• _Problem statement_: Count every line in the records below that contains the string "forms". Report that number alone.

(Dataset items)
::::::::::

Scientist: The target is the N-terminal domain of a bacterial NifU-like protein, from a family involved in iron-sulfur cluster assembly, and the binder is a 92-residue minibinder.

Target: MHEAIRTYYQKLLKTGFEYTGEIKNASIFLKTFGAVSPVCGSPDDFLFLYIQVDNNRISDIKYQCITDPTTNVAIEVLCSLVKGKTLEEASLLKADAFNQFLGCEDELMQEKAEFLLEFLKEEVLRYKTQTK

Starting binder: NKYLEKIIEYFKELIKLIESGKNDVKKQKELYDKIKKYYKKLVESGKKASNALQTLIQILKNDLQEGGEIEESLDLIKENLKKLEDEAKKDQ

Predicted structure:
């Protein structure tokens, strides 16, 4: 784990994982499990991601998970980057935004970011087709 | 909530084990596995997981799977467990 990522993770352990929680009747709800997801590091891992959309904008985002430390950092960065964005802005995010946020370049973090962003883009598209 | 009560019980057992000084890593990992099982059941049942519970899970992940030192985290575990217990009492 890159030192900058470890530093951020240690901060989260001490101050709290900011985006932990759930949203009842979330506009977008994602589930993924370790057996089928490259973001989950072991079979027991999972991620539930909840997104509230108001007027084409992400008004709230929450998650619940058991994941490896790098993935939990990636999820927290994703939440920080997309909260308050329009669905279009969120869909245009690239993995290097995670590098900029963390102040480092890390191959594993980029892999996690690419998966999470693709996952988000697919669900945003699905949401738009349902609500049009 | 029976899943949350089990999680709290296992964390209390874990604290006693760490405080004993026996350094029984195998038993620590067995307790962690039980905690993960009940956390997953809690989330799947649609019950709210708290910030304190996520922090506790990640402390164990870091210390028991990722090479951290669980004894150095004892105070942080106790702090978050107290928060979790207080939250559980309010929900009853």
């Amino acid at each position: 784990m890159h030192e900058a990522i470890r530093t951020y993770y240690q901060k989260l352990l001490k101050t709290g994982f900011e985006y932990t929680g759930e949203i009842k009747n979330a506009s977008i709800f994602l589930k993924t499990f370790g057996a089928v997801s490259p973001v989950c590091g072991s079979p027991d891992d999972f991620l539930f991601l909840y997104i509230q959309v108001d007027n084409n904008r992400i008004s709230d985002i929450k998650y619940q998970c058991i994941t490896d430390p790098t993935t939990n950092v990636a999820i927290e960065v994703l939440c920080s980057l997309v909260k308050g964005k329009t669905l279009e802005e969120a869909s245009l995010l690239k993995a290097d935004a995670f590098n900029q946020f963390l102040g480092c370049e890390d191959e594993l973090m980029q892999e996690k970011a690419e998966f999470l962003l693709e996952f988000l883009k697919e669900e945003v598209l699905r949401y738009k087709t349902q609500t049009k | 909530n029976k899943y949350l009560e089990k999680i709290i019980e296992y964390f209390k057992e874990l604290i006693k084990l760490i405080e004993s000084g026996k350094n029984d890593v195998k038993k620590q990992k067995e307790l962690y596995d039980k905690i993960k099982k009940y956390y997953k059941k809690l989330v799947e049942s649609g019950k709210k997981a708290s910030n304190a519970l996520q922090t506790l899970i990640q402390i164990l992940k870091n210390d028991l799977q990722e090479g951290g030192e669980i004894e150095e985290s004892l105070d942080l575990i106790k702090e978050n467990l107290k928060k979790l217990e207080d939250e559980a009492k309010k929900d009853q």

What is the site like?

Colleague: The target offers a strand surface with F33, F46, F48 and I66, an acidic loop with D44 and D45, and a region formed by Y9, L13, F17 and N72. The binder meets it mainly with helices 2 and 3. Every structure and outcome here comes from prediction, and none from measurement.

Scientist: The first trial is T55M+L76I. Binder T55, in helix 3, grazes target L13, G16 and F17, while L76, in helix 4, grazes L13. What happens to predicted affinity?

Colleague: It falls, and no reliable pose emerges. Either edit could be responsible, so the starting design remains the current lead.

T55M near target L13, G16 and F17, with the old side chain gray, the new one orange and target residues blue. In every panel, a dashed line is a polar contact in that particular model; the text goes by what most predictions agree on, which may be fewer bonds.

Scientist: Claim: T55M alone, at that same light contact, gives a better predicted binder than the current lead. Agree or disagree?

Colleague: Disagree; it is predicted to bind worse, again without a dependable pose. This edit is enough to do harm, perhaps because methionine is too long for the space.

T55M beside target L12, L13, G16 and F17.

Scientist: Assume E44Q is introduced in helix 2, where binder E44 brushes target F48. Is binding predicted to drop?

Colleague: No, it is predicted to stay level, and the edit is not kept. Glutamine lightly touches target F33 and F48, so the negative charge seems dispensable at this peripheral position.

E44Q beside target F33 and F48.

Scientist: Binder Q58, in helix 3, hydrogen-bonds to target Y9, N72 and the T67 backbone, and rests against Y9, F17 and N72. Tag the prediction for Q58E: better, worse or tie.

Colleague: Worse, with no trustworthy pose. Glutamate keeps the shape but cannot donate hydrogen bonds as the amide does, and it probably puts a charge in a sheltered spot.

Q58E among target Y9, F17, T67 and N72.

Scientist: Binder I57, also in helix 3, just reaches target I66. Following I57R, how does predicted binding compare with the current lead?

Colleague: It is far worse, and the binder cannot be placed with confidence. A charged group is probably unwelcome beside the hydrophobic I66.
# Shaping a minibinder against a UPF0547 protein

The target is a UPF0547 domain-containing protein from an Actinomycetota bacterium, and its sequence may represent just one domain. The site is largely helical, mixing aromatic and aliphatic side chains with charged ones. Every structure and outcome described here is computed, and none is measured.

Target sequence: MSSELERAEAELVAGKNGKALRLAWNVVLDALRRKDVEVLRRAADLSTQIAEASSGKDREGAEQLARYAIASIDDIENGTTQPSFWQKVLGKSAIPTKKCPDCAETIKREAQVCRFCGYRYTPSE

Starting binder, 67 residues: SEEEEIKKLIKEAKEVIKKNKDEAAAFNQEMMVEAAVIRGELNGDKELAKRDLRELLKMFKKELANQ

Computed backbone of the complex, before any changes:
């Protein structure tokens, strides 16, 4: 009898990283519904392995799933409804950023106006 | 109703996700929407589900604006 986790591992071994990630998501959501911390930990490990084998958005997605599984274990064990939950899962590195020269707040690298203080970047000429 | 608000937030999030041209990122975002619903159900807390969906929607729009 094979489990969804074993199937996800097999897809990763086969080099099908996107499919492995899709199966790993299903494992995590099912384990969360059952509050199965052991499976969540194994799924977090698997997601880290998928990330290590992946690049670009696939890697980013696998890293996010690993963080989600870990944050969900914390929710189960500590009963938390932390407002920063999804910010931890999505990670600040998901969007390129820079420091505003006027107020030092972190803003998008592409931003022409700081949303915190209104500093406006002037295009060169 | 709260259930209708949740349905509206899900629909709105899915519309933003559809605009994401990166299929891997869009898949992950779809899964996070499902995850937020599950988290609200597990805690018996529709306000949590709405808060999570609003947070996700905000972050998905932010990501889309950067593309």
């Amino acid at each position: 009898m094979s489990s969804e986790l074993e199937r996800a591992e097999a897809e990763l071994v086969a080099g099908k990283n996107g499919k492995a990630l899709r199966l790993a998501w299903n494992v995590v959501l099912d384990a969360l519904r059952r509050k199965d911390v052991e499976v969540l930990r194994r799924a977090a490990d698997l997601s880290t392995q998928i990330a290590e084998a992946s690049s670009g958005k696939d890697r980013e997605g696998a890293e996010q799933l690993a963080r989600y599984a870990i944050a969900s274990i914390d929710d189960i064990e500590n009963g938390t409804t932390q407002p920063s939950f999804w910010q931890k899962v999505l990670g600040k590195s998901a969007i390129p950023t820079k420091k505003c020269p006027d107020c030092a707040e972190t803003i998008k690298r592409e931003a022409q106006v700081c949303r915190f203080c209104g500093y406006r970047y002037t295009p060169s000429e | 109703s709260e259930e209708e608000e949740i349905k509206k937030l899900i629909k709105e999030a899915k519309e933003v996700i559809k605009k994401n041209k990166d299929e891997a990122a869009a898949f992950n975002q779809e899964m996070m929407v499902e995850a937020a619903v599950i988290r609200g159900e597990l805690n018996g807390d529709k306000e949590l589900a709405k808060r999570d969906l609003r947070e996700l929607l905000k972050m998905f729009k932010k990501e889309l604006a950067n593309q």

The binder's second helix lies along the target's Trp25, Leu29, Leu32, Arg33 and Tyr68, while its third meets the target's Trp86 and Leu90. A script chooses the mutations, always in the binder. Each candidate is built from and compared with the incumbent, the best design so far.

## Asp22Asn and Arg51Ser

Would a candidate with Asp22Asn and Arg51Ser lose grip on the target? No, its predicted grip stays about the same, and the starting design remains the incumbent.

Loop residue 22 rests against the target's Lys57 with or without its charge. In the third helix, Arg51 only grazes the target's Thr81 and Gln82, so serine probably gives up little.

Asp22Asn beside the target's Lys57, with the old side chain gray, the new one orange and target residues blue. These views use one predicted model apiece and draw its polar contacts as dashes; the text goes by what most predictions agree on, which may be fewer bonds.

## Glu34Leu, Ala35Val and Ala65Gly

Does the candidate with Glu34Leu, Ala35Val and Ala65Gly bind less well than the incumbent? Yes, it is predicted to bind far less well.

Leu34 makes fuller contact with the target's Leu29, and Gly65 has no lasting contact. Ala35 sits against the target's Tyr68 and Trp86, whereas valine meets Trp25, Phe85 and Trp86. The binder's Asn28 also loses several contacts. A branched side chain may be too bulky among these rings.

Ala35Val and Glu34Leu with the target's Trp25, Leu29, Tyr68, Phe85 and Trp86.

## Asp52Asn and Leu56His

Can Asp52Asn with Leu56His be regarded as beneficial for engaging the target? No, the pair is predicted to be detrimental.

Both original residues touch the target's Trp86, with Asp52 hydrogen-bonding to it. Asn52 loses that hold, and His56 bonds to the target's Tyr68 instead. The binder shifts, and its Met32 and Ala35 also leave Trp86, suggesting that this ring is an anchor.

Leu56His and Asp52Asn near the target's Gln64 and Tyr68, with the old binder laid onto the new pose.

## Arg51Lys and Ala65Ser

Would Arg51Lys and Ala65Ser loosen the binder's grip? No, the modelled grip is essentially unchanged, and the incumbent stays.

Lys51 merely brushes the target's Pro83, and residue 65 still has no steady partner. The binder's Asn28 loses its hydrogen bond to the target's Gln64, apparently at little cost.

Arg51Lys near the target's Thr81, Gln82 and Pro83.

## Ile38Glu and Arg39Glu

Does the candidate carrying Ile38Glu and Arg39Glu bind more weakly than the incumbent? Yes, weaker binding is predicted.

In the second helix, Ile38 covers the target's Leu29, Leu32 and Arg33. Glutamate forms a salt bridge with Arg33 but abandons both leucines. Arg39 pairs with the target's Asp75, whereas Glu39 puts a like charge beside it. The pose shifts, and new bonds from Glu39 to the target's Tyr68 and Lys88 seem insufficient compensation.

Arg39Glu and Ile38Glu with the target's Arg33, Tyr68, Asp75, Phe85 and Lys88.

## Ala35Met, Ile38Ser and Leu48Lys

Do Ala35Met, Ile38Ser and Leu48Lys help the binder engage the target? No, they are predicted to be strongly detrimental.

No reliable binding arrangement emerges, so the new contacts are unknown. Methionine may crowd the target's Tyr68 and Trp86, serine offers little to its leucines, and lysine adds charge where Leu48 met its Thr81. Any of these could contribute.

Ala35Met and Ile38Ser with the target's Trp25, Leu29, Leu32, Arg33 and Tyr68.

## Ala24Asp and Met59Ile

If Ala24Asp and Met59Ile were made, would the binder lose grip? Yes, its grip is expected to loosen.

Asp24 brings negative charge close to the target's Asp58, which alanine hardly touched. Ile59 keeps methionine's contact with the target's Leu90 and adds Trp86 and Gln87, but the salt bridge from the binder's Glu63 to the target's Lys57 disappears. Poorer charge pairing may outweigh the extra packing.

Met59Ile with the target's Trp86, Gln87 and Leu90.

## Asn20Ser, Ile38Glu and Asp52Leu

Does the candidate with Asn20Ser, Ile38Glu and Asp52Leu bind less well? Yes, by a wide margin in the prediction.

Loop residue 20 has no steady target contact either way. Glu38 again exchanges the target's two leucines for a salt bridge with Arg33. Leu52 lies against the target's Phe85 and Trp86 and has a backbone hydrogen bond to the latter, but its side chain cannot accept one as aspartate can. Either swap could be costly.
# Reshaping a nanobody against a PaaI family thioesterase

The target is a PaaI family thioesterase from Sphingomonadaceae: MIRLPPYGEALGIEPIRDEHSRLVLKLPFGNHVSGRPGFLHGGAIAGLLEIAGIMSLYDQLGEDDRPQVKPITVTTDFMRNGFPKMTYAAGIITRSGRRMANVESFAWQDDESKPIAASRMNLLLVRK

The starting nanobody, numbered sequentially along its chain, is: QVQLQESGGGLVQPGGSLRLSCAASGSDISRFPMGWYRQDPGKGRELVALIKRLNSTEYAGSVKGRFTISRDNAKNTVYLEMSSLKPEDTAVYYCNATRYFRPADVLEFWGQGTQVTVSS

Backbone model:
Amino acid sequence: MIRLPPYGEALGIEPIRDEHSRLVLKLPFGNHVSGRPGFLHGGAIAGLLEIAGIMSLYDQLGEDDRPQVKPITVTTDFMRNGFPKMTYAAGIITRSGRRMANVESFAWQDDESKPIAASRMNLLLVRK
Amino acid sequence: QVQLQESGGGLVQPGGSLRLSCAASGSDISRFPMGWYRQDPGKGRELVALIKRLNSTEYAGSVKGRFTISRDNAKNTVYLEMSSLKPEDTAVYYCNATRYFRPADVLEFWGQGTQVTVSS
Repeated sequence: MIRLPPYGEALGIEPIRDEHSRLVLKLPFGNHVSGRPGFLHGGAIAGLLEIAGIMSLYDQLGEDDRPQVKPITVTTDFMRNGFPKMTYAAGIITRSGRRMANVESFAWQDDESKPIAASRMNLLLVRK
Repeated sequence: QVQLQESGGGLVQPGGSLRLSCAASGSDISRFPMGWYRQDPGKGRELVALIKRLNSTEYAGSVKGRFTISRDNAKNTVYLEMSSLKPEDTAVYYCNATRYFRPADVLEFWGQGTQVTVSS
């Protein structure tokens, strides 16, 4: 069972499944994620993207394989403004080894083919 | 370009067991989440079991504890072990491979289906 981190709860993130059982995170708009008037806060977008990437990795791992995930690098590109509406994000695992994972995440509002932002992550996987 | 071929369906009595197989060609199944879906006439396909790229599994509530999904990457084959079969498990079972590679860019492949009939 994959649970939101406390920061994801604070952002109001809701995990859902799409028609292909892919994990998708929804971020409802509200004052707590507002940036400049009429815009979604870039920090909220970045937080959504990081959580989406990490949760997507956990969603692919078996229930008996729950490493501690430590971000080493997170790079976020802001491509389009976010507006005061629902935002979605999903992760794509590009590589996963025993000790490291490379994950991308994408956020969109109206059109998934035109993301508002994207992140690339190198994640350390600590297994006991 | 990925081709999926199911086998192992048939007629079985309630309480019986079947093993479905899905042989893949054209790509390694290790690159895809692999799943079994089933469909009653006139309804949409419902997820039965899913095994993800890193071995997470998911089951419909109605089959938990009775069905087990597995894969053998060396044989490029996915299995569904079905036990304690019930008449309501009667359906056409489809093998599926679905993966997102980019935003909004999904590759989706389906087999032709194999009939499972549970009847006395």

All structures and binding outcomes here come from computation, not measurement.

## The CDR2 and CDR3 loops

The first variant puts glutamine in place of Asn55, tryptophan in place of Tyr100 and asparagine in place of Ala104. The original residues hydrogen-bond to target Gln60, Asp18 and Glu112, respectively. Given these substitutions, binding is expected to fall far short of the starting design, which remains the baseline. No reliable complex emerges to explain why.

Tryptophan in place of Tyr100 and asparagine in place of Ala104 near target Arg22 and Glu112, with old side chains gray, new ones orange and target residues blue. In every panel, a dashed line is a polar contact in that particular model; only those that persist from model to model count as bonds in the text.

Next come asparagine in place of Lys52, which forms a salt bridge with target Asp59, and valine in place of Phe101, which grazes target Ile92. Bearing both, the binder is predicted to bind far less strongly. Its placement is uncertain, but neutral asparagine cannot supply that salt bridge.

::::::::::

• _Finished task_: 2